§ Task brief: Find every line in the records below that holds the word "laid" and copy it.

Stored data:
-*-
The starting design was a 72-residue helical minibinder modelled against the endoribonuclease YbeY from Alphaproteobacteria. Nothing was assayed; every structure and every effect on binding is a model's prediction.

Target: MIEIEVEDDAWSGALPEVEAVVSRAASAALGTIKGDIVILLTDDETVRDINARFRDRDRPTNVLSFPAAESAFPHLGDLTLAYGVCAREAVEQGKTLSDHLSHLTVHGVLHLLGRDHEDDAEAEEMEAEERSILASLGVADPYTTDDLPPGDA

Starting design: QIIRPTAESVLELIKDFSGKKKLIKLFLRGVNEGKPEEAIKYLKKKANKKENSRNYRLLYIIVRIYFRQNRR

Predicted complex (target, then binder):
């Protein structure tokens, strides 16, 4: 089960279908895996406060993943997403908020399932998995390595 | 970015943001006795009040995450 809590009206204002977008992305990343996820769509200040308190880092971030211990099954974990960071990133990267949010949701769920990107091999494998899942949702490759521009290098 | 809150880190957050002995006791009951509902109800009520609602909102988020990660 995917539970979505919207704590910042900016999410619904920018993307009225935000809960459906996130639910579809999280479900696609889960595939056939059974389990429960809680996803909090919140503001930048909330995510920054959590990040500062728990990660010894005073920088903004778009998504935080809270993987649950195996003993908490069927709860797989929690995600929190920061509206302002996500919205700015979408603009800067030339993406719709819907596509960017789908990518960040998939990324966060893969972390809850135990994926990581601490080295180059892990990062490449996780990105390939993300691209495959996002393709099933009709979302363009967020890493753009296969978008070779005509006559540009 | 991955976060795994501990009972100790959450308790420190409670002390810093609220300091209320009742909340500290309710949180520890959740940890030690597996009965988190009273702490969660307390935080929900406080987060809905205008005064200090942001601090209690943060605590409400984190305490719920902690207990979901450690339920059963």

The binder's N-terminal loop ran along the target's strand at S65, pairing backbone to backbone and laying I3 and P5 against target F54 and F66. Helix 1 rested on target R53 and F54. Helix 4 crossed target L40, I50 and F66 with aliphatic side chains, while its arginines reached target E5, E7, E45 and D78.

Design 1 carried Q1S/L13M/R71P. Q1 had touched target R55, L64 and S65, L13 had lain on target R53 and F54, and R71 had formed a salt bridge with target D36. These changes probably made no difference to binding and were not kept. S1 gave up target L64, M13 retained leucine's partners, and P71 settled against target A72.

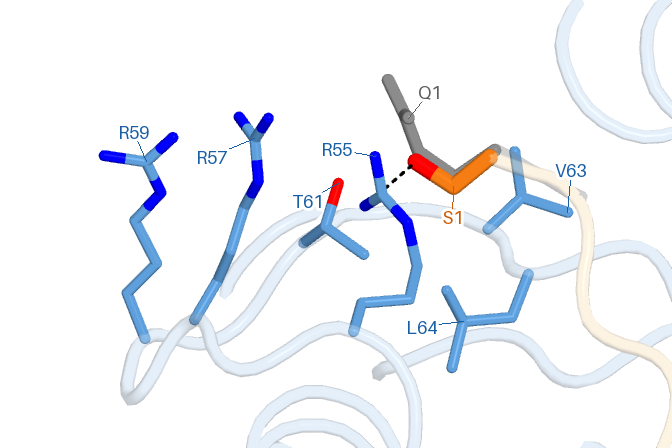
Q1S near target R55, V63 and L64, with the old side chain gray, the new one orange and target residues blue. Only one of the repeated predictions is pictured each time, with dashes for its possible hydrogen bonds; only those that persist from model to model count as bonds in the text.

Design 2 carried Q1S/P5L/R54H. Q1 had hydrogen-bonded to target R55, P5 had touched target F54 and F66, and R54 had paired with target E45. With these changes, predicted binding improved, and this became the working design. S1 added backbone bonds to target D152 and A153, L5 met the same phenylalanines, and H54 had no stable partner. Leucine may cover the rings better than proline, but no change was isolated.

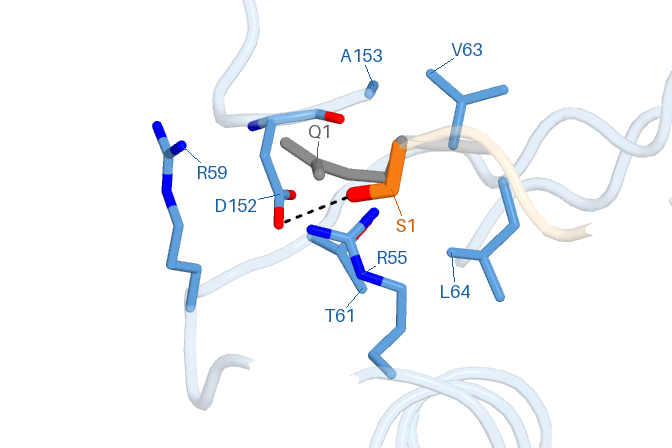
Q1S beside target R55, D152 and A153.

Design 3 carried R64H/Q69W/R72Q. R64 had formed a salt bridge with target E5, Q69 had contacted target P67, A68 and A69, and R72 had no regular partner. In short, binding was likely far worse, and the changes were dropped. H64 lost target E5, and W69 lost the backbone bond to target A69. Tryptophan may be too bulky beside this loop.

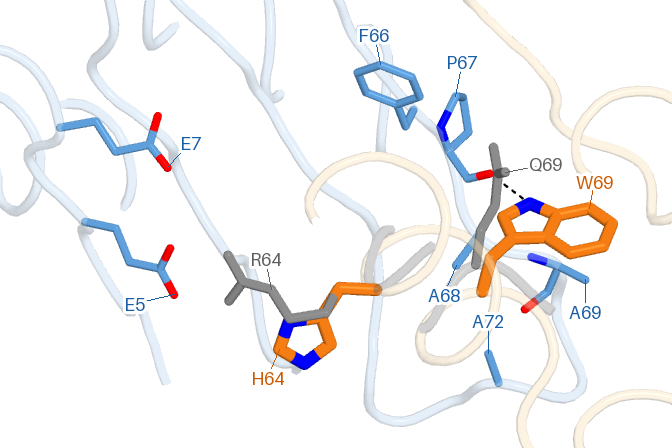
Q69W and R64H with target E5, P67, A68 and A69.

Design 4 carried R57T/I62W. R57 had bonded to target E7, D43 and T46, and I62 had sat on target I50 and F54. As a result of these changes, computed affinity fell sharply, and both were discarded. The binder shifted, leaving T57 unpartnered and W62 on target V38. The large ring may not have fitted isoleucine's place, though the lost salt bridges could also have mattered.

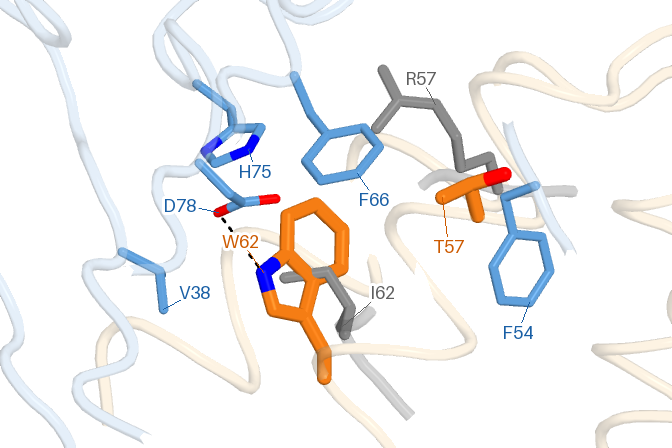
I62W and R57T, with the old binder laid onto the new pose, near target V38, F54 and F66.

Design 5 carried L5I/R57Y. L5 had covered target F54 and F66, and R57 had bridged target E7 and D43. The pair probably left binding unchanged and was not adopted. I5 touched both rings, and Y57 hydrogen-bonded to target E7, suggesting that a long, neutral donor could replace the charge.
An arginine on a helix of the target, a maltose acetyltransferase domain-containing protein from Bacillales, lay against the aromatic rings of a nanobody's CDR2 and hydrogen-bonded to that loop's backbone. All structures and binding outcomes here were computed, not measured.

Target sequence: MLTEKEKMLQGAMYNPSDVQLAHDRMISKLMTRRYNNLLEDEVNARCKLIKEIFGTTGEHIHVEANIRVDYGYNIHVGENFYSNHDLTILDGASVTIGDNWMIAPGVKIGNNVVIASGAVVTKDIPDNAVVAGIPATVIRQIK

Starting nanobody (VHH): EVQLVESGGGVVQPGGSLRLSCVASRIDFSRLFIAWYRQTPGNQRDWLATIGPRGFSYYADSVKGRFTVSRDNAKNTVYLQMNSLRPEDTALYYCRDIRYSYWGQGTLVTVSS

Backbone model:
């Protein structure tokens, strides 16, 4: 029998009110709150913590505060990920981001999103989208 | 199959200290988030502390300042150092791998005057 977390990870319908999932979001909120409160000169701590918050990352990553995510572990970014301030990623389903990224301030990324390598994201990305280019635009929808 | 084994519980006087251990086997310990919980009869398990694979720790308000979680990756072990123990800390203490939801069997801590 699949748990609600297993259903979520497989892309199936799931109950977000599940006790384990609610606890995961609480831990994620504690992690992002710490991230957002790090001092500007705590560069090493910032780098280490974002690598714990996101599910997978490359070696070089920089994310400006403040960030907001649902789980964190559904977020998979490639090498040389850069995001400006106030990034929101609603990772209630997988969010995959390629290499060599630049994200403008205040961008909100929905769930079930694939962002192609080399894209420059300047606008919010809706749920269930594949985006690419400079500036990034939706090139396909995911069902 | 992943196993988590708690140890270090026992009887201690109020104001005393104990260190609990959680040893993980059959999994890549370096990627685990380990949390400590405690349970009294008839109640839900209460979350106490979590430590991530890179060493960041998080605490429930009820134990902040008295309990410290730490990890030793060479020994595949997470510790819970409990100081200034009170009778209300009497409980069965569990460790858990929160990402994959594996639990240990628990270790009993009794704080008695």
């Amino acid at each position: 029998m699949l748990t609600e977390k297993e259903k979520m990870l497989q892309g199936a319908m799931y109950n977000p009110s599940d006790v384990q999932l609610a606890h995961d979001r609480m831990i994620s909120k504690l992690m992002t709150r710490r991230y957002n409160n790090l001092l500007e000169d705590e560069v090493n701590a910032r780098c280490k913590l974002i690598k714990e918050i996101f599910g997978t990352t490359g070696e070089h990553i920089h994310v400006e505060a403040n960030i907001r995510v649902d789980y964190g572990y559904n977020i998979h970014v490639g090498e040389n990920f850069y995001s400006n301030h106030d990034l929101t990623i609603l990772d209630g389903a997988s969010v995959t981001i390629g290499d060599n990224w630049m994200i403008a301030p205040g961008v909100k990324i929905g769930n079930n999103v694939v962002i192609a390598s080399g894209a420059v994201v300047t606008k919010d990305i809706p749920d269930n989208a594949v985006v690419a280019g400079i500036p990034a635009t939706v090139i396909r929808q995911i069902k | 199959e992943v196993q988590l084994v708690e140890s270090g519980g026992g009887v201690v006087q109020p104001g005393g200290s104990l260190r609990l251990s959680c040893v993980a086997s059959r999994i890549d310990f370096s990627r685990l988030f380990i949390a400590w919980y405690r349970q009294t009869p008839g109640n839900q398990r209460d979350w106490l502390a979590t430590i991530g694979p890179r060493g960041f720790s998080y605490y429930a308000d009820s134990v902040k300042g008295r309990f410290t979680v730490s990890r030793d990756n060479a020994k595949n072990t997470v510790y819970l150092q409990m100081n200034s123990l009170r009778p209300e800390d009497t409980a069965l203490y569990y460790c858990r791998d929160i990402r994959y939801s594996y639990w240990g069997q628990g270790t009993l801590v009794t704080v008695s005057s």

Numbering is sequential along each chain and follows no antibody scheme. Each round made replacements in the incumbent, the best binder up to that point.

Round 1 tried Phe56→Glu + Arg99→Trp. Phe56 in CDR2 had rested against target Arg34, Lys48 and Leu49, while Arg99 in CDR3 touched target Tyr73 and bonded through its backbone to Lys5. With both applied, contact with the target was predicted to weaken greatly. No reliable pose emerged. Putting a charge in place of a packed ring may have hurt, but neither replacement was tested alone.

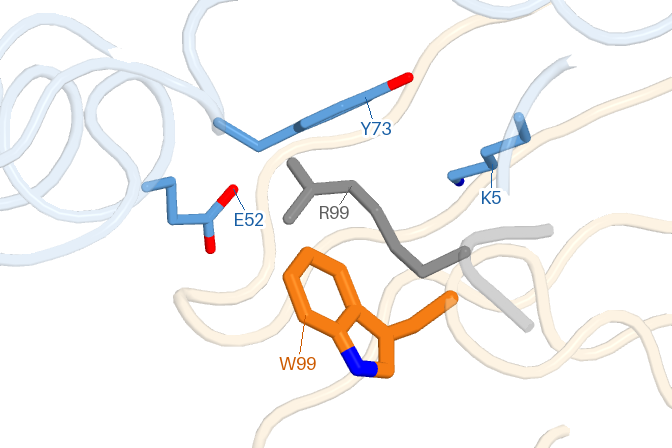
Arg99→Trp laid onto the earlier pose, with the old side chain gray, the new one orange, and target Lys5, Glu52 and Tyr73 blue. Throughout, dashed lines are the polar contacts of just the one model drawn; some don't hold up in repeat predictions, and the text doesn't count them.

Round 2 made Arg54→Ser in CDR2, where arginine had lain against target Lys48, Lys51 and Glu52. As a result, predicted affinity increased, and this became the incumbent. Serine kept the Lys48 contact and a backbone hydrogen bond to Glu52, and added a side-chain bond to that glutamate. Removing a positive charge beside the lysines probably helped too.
-*-
§ Response for this exercise:
I62W and R57T, with the old binder laid onto the new pose, near target V38, F54 and F66.
Arg99→Trp laid onto the earlier pose, with the old side chain gray, the new one orange, and target Lys5, Glu52 and Tyr73 blue. Throughout, dashed lines are the polar contacts of just the one model drawn; some don't hold up in repeat predictions, and the text doesn't count them.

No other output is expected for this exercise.